**The problem**
Only one span is wanted from the lines below: from the one with "Result: Predicted affinity increases, and" up to and including the one with "Result: Predicted affinity is". Copy it exactly, without images.

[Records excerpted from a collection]
-*-

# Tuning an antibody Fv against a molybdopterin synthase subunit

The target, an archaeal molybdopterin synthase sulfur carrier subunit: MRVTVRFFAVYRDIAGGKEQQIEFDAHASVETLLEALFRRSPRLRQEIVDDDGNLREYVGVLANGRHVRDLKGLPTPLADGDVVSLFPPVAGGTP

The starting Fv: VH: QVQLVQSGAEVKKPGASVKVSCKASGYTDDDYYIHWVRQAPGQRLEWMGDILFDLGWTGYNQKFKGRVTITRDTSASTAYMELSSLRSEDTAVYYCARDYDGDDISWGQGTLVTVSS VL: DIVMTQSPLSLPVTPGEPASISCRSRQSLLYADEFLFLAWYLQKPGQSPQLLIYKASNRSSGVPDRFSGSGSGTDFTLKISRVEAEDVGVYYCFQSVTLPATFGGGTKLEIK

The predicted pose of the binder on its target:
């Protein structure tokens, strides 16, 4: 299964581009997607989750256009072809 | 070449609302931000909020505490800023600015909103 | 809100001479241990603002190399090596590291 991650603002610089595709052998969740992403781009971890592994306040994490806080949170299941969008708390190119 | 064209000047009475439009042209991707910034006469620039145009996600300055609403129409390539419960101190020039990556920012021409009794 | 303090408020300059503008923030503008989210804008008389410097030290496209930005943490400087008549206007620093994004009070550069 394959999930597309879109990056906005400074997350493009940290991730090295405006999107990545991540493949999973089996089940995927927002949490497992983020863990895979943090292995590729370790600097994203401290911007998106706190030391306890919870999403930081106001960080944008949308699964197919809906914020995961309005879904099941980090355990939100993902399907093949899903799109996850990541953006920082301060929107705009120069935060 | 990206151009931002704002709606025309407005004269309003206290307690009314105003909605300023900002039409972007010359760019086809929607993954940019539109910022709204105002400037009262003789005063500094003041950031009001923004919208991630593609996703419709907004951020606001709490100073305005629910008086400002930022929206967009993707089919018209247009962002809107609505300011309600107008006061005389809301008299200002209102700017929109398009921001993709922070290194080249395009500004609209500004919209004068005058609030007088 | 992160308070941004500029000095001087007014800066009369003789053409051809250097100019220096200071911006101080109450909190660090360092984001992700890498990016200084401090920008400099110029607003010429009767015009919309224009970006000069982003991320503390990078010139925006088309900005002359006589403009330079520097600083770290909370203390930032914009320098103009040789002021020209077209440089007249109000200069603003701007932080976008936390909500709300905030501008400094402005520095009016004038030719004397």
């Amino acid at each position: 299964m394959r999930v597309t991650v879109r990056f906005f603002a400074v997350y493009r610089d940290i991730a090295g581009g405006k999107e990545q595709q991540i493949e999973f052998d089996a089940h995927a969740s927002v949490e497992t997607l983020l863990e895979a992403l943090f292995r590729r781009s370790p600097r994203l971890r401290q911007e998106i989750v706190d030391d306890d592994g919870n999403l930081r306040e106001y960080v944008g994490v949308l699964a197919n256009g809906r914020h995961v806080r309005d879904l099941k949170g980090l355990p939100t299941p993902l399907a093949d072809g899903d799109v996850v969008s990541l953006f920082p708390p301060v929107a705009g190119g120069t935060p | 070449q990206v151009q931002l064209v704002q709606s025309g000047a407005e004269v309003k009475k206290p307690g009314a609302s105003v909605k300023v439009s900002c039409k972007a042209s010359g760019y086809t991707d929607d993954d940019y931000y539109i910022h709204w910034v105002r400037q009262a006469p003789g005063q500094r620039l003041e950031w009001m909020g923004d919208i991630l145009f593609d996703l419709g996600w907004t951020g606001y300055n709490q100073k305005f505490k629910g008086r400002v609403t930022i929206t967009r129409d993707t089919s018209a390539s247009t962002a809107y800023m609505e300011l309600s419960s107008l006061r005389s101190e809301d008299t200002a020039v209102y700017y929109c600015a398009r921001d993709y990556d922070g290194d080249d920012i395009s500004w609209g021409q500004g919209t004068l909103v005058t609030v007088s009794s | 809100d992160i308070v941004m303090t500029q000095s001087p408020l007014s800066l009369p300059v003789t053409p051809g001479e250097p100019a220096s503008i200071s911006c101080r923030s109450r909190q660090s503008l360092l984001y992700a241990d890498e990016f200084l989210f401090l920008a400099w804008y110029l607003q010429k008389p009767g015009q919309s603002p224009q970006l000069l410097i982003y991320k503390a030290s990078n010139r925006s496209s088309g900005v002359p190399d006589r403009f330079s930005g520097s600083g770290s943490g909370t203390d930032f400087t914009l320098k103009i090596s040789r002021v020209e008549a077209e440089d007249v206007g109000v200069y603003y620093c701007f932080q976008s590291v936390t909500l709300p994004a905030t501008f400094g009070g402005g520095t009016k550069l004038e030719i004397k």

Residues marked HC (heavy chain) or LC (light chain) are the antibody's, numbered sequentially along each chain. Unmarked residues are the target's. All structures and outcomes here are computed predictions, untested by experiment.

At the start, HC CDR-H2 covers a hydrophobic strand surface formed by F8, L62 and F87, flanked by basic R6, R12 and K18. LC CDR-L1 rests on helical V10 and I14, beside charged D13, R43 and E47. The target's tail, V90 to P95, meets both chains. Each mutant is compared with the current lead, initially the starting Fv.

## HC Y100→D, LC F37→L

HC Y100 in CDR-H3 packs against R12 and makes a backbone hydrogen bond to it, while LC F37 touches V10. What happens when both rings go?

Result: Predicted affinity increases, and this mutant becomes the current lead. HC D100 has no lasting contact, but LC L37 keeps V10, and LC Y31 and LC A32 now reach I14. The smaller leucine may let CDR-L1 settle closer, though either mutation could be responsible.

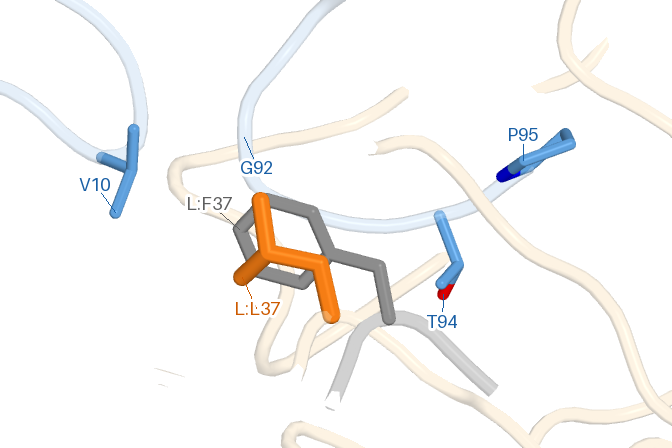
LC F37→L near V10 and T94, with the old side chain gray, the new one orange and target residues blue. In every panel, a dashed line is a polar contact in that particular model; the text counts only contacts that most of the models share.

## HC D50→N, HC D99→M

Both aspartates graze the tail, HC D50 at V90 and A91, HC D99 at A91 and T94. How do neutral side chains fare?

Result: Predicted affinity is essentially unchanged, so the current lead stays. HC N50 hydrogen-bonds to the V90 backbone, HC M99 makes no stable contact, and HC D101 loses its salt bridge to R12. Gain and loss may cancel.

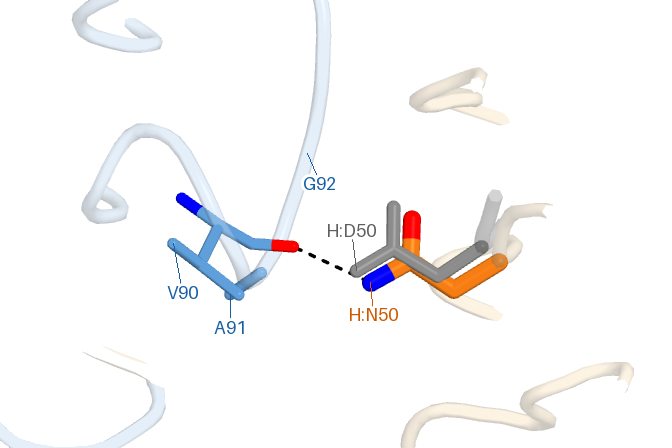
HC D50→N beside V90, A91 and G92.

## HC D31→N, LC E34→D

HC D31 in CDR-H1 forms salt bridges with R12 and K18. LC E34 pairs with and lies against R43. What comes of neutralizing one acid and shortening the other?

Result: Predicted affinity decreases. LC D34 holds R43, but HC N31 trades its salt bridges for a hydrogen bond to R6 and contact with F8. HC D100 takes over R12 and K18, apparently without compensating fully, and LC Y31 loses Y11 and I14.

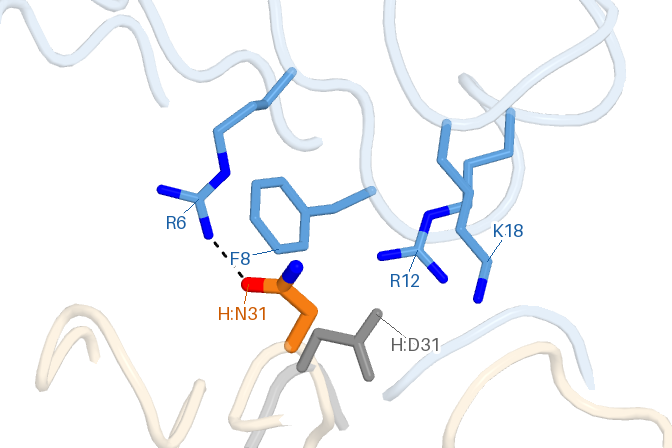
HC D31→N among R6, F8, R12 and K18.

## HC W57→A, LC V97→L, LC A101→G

-*-

**Solution for this task**
Result: Predicted affinity increases, and this mutant becomes the current lead. HC D100 has no lasting contact, but LC L37 keeps V10, and LC Y31 and LC A32 now reach I14. The smaller leucine may let CDR-L1 settle closer, though either mutation could be responsible.

LC F37→L near V10 and T94, with the old side chain gray, the new one orange and target residues blue. In every panel, a dashed line is a polar contact in that particular model; the text counts only contacts that most of the models share.

## HC D50→N, HC D99→M

Both aspartates graze the tail, HC D50 at V90 and A91, HC D99 at A91 and T94. How do neutral side chains fare?

Result: Predicted affinity is essentially unchanged, so the current lead stays. HC N50 hydrogen-bonds to the V90 backbone, HC M99 makes no stable contact, and HC D101 loses its salt bridge to R12. Gain and loss may cancel.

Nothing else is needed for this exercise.